- YOUR OBJECTIVE
Pull each line containing "close" from the data.

(Records from a dataset)
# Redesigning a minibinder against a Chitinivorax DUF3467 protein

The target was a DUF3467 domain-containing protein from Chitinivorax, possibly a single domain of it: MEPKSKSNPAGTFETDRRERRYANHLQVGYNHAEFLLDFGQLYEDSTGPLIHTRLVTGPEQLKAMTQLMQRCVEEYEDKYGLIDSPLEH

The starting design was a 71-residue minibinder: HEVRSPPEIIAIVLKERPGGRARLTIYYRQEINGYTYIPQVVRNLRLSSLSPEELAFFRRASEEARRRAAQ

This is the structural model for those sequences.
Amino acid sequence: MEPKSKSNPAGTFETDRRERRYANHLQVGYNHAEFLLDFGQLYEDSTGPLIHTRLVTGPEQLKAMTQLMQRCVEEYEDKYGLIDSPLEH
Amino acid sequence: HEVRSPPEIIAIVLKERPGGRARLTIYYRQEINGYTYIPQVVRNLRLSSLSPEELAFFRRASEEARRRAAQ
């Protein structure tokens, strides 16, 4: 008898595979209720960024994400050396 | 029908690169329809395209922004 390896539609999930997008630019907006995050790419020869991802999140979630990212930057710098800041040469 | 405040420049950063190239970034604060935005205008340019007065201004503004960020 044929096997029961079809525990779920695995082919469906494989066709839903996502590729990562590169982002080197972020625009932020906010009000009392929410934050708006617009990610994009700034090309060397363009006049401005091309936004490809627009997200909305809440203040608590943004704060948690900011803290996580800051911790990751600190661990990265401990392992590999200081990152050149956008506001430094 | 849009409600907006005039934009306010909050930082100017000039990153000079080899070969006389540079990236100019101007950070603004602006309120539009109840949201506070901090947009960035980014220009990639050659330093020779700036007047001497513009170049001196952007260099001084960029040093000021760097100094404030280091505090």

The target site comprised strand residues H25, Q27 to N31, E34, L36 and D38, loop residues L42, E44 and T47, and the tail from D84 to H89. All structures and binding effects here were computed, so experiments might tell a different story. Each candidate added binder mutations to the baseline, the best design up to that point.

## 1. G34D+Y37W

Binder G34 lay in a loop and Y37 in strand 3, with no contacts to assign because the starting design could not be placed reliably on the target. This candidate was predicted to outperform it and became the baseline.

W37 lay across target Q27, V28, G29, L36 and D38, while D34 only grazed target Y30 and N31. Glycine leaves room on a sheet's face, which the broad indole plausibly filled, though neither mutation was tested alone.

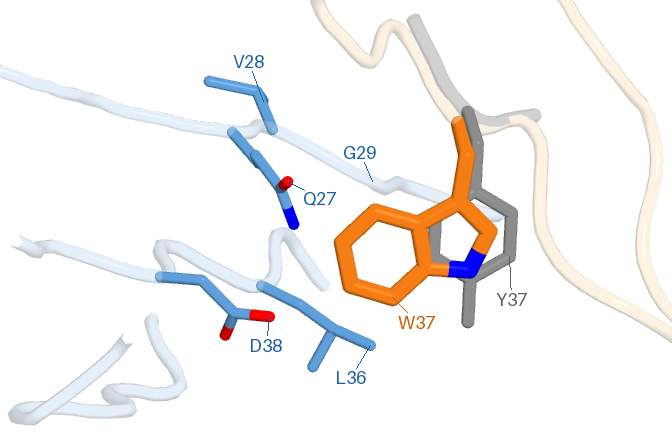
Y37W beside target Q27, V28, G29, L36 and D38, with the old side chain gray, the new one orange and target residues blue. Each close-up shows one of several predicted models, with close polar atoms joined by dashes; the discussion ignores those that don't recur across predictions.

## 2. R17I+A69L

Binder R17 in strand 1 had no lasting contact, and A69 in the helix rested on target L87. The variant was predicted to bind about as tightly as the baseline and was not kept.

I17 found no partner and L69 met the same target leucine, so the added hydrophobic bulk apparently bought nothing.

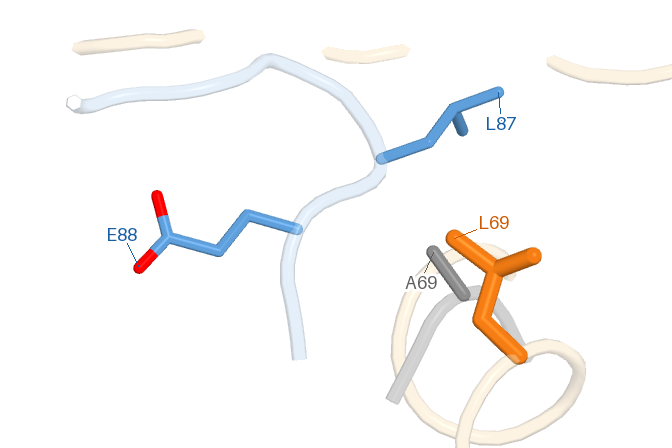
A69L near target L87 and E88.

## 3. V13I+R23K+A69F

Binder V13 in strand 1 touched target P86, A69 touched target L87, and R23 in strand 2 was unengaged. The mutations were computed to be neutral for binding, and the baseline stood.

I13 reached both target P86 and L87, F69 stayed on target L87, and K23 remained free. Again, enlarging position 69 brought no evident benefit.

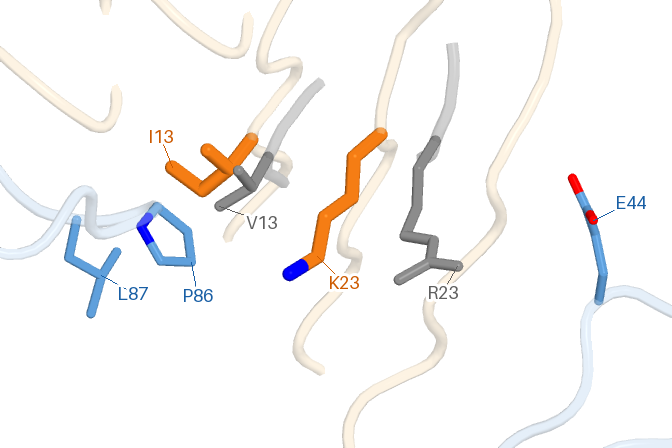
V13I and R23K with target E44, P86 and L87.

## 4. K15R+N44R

...

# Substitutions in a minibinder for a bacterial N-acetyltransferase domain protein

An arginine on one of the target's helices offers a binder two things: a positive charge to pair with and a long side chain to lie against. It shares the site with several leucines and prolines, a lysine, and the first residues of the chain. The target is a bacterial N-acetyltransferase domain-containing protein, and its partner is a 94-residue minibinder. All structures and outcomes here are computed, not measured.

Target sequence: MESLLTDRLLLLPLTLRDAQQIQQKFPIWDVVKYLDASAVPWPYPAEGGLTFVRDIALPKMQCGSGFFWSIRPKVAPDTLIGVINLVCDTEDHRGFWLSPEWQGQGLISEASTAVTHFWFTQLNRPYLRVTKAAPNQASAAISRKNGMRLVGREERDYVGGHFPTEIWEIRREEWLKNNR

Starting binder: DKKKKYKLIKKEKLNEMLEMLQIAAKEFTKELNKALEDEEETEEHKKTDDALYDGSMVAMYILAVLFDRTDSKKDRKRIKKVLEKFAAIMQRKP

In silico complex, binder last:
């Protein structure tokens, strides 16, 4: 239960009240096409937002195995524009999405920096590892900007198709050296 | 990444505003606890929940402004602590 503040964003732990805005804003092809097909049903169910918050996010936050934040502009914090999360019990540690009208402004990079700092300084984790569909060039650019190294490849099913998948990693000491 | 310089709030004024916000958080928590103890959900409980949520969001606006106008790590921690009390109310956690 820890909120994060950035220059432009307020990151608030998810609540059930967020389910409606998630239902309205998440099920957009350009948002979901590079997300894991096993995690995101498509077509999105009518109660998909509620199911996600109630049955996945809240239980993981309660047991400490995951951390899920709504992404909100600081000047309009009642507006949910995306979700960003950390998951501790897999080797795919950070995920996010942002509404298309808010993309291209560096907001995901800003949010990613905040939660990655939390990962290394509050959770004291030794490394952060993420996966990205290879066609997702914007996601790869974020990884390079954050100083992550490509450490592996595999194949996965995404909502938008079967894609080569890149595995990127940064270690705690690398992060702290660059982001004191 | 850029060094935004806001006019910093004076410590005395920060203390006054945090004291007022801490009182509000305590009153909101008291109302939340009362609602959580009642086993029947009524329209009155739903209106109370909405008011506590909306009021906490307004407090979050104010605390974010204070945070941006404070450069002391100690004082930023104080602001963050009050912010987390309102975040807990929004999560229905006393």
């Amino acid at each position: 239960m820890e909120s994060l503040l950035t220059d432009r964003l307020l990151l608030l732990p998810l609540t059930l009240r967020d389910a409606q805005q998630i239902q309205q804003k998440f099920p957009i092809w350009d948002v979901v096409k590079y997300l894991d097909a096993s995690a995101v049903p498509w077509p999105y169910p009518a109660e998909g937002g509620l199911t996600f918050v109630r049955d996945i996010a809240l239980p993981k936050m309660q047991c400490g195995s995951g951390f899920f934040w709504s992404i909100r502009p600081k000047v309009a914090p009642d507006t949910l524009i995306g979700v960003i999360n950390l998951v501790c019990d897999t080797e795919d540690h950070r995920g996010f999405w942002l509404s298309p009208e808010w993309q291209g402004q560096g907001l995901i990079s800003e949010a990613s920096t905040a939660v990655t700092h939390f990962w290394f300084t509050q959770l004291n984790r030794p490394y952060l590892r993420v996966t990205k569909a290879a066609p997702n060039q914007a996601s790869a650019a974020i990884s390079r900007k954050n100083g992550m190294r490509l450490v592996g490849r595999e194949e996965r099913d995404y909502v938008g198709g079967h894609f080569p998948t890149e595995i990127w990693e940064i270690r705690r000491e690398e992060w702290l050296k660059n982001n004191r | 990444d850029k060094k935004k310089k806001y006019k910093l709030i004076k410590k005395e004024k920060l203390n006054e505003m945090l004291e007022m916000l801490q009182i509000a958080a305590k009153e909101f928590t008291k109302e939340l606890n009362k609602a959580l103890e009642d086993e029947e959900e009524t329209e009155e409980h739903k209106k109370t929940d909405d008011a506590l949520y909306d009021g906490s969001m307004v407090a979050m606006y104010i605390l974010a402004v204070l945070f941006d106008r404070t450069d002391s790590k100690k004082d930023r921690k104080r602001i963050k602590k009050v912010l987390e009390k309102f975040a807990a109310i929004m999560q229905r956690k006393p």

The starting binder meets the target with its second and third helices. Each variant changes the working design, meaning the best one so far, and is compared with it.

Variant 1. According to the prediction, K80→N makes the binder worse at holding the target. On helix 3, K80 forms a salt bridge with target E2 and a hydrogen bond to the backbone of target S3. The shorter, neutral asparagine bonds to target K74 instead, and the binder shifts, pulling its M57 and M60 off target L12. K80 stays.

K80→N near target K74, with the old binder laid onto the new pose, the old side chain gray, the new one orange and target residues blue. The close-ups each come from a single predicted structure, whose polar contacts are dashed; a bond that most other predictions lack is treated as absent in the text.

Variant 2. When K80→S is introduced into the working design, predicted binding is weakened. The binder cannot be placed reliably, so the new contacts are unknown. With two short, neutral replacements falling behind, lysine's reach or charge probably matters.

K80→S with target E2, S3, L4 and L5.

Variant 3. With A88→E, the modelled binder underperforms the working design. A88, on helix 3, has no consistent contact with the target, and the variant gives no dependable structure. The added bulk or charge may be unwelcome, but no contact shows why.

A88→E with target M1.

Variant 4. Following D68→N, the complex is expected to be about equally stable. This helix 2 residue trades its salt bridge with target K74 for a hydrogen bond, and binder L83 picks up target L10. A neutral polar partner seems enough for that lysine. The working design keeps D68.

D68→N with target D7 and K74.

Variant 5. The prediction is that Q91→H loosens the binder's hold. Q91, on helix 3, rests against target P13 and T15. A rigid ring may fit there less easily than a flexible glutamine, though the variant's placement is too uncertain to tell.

- TASK RESPONSE
Y37W beside target Q27, V28, G29, L36 and D38, with the old side chain gray, the new one orange and target residues blue. Each close-up shows one of several predicted models, with close polar atoms joined by dashes; the discussion ignores those that don't recur across predictions.
K80→N near target K74, with the old binder laid onto the new pose, the old side chain gray, the new one orange and target residues blue. The close-ups each come from a single predicted structure, whose polar contacts are dashed; a bond that most other predictions lack is treated as absent in the text.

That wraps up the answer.